I’m also starting to wonder what we mean by indiscernible. In the twin-case, the problem we had was that the twins were supposed to be indiscernible. If they have different names and they say you the different name when you ask, then they are not indiscernible. So, you might think that having a different name is a property they have that uniquely picks each one of them out. But, now make them really indiscernible so that there are two wifes with the same name. In this case, you think you love your wife Ann, the bearer of the name and the substantial person that is in the front of you oftentimes.
However, in the nightmarish thought-experiment, she has a twin Ann that replaces her occasionally. My intuition is that your loving thought fails to be directed to any one person as there are two that satisfy the descriptions and bare the name. Either no-one is loved because there is no one Ann that I love or two persons are loved. Would there be a way to love just one of them? Could even in this case the object be singled out?
It won’t do that the object of the attitude is ‘the substantial thing in front of you’ if in the indiscernible twin case the person in front of you keeps changing without you noticing it. I actually might accept that it is. That would make me love two persons. But you want to say that it is only one of them.
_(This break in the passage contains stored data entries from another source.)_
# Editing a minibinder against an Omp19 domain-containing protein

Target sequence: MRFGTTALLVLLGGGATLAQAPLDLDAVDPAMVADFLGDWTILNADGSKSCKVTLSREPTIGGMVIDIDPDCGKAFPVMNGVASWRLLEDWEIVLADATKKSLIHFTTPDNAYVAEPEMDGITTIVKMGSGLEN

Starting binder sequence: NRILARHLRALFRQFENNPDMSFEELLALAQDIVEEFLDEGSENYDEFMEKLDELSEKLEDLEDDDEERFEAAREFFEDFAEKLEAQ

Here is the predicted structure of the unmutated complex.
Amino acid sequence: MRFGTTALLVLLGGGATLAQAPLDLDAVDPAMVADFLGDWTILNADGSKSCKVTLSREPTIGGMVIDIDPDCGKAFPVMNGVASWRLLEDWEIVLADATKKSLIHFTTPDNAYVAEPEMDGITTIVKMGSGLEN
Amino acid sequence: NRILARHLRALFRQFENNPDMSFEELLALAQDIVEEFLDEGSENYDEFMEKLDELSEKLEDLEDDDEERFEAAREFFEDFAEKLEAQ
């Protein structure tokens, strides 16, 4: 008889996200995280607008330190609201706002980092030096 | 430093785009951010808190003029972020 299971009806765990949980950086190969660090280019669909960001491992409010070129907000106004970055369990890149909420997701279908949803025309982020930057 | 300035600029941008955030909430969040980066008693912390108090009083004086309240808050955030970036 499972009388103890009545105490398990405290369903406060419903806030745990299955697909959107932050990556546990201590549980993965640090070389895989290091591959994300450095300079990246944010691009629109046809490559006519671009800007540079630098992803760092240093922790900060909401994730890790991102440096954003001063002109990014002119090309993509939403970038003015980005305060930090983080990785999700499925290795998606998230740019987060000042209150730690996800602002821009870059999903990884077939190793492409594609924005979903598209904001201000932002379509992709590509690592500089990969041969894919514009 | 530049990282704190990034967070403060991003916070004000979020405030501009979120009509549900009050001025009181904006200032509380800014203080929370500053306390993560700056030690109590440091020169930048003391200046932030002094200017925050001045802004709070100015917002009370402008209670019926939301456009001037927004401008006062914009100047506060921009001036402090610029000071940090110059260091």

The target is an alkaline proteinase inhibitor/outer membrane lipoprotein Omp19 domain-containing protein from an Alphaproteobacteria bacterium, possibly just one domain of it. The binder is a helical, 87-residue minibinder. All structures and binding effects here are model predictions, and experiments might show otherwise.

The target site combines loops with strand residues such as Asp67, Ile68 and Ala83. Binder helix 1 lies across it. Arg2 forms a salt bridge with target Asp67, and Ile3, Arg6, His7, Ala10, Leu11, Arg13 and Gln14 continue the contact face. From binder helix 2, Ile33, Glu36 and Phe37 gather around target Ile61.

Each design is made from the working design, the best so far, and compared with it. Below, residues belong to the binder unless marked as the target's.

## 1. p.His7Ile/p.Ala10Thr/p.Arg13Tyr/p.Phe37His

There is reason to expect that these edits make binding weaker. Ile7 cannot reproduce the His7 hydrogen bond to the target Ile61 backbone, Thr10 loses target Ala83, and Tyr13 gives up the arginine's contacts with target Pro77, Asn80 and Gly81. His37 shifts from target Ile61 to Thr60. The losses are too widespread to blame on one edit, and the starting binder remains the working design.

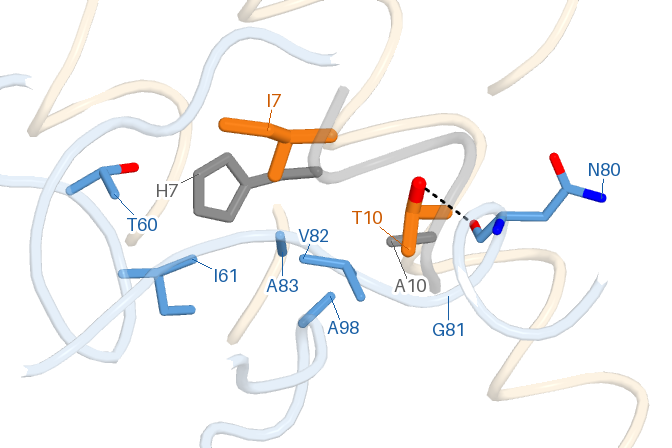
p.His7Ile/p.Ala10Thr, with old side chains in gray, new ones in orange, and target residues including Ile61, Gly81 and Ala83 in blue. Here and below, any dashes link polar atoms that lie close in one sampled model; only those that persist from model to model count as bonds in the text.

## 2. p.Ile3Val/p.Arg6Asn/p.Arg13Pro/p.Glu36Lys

Jussi, I can’t see the problem. The objects might be indiscernable with respect to their qualitative properties and not so with respect to haecceities. Or, they might be discernable with respect to “relational properties”. The cases you bring up all involve epistemological worries that, I think, are not to the point. The person Smith loves is Sue. The fact that he can’t tell Sue from Joan does nothing to show that he also loves Joan. And this is made obvious as soon as he learns that the person in front of him is not, after all, Sue. On learning that he would never conclude–or even be tempted to conclude–that he is just as much in love with Joan.
Mike,
maybe there is just a difference in the way *we* love. For me, the epistemology seems essential for *in loving*. It seems essential that I can tell my loved ones from other individuals. In the case I couldn’t, it would seem an arbitrary discrimination to love one but not both even if was somehow possible.
In addition, if I couldn’t, it would seem very hollow to think that the name I use still refers to an individual I cannot tell apart from someone else, and therefore my love is directed to some unique individual.
But, maybe you and Smith love in different way.
Maybe so, though I was trying to say something more general. I don’t think many believe the person they love is replaceable in this way. Even suggesting so would be quite the insult, I think. But this is where we disagree.
I agree with you on this point. If there is *the* person towards which your loving attitude is directed succesfully, then that person just is the one you love and no-one else. I’m just wondering that in the nightmarish scenarios we have brought up it becomes questionable in virtue of what our attitudes succeed in having unique objects. I understand the idea that being in the causal chain of reference seems to do the job. But, even that account seems to come under pressure under suitable indiscernible twin examples. Fortunately, these are mere philosophical thought-experiments that we do not need to worry about. And, earlier in the discussion I tried to defend unique relational properties on which descriptions about who we love could hatch on to.